Journal of Pharmacology and Experimental Therapeutics: 372 (3)“Metastatic breast cancer is prevalent worldwide, and one of the most common sites of metastasis are long bones. Of patients with disease, the major symptom is pain, yet current medications fail to adequately result in analgesic efficacy and present major undesirable adverse effects.

In our study we investigate the potential of a novel monoacylglycerol lipase (MAGL) inhibitor, MJN110, in a murine model of cancer induced bone pain (CIBP). Literature has previously demonstrated that MAGL inhibitors function to increase the endogenous concentrations of 2-arachydonylglycerol, which then activate CB1 and CB2 receptors inhibiting inflammation and pain.

Together, these data support the application for MJN110 as a novel therapeutic for cancer induced bone pain.

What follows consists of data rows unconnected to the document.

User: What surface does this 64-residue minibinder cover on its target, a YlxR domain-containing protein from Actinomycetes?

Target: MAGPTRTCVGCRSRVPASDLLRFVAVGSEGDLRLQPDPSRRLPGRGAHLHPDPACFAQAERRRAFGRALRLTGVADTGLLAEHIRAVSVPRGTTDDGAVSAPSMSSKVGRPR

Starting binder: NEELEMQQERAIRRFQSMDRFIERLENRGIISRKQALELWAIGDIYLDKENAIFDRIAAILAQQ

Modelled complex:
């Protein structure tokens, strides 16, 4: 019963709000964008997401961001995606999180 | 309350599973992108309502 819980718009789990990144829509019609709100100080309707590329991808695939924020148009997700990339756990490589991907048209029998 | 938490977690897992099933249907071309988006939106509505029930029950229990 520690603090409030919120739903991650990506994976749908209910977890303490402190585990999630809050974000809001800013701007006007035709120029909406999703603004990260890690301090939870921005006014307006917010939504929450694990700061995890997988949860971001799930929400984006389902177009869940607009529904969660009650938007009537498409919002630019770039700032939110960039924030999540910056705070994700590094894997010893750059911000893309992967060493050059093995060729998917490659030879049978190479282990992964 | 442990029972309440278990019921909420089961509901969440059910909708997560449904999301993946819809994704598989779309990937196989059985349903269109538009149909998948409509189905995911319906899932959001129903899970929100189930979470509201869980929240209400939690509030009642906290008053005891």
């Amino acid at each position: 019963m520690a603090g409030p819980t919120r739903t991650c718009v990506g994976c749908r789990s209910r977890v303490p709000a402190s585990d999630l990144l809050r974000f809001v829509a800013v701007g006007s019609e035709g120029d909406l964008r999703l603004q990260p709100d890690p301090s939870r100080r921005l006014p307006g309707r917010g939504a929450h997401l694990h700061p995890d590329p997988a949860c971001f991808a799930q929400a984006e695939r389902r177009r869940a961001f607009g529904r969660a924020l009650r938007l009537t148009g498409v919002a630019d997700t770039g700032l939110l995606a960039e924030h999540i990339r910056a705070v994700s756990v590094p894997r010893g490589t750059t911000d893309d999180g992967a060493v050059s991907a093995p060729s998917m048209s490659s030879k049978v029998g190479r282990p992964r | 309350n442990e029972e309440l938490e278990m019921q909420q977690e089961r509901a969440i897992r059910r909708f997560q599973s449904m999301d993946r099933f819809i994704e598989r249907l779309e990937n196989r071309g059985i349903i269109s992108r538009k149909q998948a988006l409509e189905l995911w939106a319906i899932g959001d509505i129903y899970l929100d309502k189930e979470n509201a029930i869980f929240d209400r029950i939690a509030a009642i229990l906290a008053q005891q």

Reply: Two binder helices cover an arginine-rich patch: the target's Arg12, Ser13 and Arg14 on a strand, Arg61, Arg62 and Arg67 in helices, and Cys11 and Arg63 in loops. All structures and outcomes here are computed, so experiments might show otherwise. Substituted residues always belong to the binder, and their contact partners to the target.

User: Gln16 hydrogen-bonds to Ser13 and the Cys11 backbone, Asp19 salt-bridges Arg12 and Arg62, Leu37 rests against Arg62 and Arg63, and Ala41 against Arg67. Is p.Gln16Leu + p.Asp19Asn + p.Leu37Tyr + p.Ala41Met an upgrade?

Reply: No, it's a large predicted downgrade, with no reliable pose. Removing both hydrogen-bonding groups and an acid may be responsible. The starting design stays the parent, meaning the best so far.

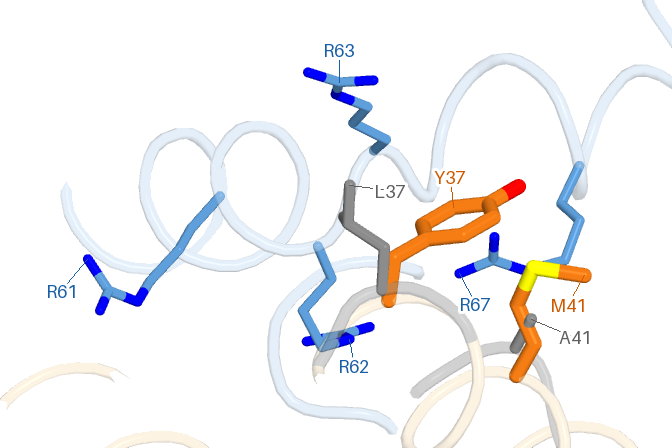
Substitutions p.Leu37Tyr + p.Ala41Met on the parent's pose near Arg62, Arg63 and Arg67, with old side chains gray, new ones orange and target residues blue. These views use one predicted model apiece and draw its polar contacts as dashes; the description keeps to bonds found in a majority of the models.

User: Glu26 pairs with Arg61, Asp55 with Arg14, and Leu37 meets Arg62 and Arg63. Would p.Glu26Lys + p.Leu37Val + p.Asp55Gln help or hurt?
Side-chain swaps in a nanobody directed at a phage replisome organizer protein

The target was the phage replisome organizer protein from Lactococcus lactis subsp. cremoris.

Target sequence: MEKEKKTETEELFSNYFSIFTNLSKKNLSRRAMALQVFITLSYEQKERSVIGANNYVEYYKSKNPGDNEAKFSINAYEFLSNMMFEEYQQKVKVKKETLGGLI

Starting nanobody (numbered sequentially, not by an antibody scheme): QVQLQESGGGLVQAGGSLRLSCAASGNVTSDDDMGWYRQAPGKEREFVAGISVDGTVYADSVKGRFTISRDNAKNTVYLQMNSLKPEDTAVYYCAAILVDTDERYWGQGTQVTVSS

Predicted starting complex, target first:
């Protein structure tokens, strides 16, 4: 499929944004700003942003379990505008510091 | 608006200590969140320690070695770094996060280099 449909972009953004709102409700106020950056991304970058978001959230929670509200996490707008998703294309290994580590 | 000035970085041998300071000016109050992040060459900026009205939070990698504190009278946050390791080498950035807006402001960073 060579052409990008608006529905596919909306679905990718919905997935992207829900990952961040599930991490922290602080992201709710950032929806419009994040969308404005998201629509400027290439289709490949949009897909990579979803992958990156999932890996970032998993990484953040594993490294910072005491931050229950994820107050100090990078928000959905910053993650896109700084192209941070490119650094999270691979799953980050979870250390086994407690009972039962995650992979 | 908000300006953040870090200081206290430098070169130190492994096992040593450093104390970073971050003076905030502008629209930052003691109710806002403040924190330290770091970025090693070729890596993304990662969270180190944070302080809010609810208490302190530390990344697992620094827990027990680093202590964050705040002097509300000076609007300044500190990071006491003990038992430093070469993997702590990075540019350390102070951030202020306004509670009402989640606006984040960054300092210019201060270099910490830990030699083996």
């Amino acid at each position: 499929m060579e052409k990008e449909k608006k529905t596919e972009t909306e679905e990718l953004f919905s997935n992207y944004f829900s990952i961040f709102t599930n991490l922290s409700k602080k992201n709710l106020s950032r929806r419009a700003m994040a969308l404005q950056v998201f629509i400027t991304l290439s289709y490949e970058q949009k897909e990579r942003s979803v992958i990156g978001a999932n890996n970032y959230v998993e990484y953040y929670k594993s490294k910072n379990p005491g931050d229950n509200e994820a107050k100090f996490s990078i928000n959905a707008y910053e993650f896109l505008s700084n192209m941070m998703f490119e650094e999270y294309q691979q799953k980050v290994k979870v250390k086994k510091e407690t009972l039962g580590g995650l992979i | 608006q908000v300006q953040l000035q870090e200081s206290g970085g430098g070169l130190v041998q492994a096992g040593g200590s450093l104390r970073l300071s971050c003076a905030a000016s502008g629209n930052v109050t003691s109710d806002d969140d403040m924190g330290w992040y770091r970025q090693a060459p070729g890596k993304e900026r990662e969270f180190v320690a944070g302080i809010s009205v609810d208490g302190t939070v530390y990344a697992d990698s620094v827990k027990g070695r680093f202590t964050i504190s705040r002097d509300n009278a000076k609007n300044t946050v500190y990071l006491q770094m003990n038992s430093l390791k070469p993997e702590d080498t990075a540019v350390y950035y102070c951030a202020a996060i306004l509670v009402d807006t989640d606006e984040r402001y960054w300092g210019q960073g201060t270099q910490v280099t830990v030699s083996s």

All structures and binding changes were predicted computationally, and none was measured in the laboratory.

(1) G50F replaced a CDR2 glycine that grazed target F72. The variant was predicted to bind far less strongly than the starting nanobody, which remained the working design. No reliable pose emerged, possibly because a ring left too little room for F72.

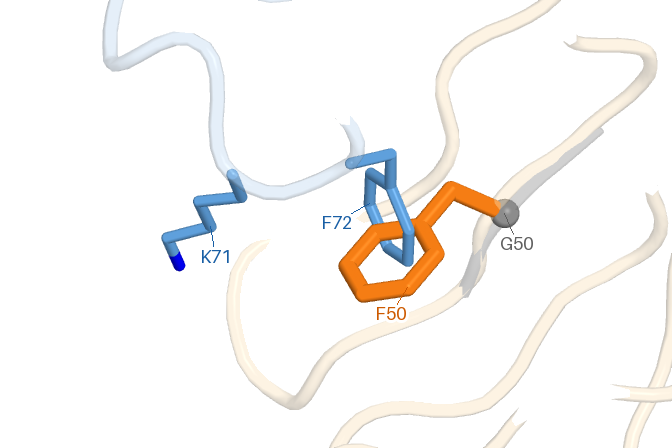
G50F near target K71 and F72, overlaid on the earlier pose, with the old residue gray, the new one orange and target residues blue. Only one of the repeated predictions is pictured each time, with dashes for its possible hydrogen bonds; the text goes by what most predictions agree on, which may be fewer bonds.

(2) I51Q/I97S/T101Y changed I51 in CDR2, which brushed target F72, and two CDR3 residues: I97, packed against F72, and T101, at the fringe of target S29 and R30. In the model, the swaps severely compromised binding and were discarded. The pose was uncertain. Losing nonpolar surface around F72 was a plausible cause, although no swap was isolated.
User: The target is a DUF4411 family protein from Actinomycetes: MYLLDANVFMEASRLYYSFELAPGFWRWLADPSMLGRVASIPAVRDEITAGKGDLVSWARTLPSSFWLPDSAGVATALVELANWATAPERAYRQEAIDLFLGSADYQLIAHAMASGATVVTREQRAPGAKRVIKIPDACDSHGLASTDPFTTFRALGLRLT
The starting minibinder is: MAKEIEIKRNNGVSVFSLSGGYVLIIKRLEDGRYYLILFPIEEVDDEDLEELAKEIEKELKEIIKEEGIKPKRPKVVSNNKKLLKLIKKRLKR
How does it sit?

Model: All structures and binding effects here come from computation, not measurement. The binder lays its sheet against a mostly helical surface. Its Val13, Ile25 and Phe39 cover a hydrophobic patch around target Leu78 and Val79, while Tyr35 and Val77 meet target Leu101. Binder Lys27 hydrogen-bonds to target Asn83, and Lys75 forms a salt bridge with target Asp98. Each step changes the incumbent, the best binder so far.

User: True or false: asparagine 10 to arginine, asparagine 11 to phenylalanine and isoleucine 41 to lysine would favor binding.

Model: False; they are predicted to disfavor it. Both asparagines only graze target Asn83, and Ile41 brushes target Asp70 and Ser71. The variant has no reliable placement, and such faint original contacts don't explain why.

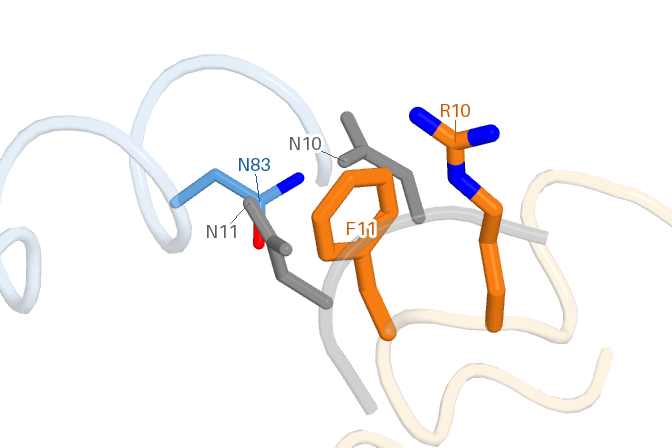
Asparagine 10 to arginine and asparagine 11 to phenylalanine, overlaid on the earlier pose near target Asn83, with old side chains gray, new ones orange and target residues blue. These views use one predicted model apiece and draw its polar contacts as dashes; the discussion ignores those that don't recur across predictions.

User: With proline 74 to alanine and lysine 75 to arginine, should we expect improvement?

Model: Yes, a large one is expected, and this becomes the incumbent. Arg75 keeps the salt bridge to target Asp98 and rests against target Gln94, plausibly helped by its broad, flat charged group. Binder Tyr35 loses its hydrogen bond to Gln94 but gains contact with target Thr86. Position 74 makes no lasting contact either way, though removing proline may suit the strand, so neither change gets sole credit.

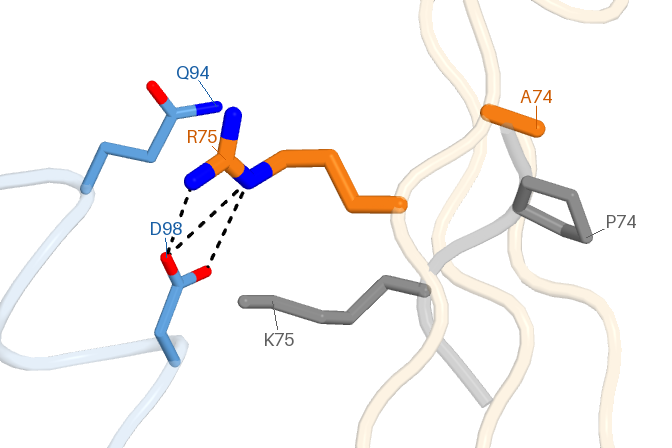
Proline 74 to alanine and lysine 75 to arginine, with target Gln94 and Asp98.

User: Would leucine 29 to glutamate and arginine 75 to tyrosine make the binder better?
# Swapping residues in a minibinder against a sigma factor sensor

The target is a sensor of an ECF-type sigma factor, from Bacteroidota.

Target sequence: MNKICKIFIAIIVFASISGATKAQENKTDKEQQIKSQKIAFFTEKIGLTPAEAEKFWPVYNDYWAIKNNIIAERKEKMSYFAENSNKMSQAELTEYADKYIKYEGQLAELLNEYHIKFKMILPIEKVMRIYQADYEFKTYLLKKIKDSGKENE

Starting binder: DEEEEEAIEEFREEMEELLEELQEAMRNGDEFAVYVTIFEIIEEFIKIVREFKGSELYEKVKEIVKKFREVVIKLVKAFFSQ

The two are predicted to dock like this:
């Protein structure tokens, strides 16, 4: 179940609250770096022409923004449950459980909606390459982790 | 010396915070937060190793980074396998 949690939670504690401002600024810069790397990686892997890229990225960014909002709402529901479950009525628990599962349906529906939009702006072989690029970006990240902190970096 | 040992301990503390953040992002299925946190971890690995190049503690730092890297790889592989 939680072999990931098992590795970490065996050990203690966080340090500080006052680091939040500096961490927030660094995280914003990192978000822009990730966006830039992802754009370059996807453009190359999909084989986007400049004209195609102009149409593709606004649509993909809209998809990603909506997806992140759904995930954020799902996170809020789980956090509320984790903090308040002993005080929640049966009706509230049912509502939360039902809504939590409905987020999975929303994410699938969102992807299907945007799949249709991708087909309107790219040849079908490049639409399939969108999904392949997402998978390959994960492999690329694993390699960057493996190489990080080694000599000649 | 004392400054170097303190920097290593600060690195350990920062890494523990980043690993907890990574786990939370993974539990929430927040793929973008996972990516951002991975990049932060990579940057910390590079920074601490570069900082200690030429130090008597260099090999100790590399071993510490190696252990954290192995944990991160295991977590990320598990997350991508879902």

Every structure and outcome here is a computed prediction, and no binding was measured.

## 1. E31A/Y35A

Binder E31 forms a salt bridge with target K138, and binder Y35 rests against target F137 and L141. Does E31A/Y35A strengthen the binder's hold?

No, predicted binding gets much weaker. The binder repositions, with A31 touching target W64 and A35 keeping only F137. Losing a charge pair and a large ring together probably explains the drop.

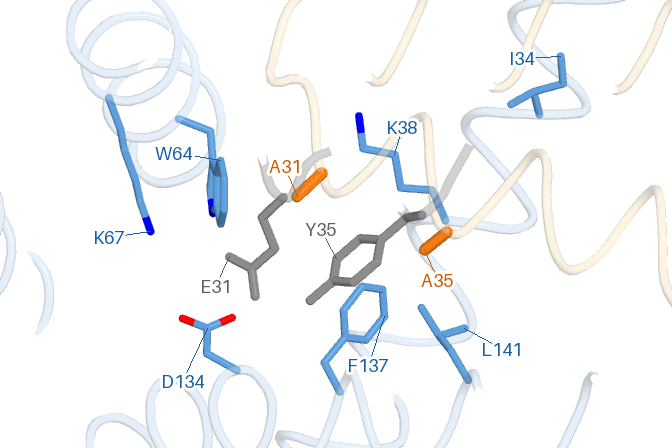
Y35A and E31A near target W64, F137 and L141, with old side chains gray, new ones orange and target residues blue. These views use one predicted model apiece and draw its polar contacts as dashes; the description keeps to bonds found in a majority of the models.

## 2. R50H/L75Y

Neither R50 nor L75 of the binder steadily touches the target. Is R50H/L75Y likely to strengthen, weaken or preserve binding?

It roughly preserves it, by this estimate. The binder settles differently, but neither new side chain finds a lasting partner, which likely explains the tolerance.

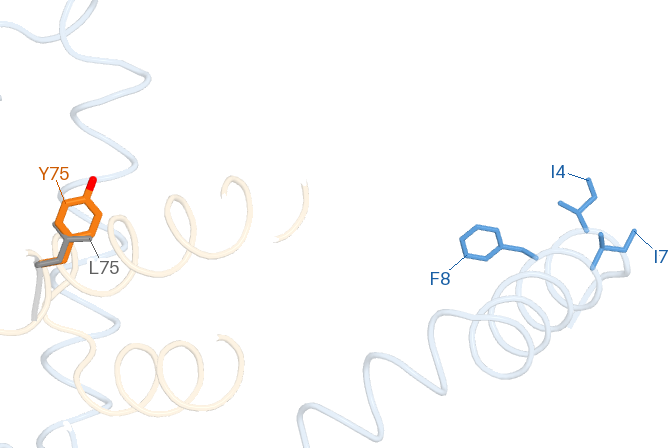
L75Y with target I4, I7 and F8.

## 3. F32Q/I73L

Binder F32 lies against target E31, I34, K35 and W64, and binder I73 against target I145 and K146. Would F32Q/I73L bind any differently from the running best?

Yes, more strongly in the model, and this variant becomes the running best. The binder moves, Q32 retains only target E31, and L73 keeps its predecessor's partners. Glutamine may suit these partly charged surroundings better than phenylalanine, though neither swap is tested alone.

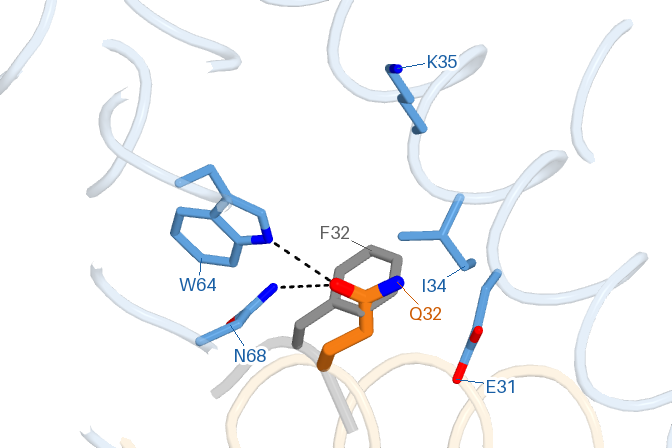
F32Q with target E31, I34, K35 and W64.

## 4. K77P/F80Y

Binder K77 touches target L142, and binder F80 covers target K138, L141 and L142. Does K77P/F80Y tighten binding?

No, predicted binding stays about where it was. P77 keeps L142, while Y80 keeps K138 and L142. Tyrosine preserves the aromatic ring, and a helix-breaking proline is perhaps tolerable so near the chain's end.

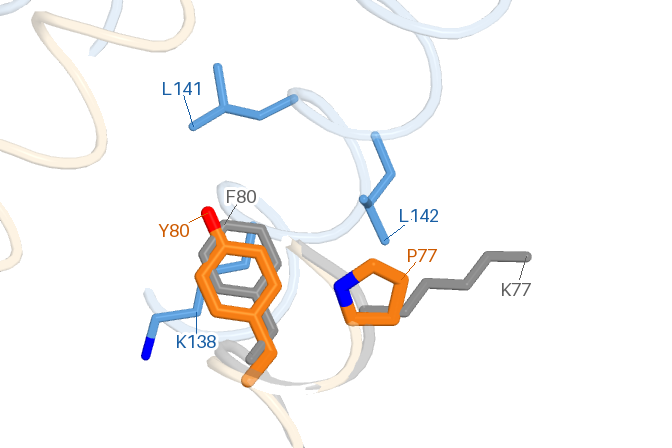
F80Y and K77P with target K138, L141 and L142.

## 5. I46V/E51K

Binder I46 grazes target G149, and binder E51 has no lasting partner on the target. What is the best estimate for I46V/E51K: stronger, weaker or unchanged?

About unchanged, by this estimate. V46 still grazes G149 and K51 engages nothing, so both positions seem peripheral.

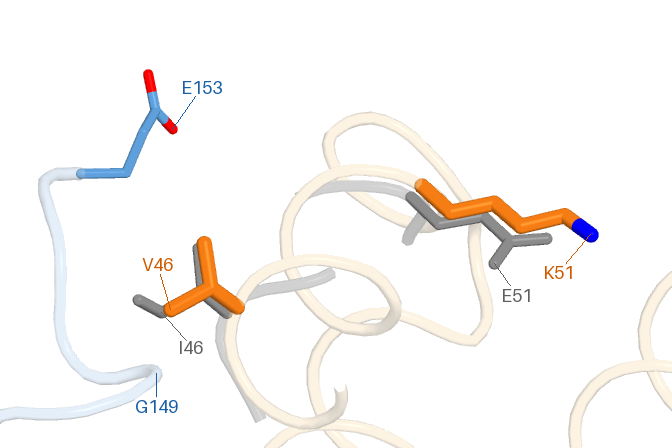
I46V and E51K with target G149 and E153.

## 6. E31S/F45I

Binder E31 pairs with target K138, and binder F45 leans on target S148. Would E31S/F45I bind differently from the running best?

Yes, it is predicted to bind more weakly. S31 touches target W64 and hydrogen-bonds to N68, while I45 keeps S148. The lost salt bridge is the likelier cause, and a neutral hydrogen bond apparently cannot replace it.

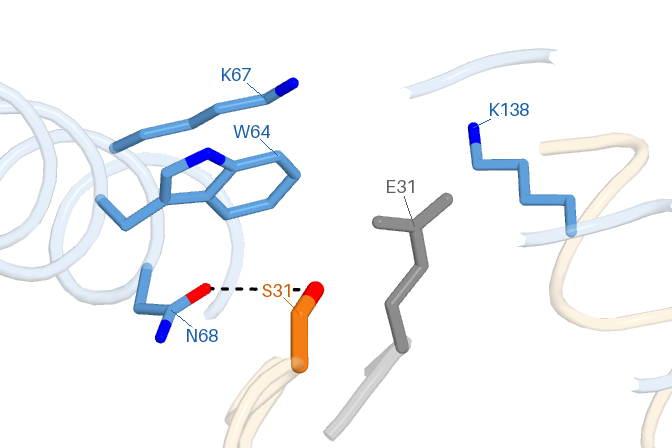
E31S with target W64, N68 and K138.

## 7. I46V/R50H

SIGNIFICANCE STATEMENT: Current standard of care for metastatic breast cancer pain is opioid-based therapies with adjunctive chemotherapy, which have highly addictive and other deleterious side effects. The need for effective, non-opioid based therapies is essential and harnessing the endogenous cannabinoid system is proving to be a new target to treat various types of pain conditions. We present a novel drug targeting the endogenous cannabinoid system that is effective at reducing pain in a mouse model of metastatic breast cancer to bone.”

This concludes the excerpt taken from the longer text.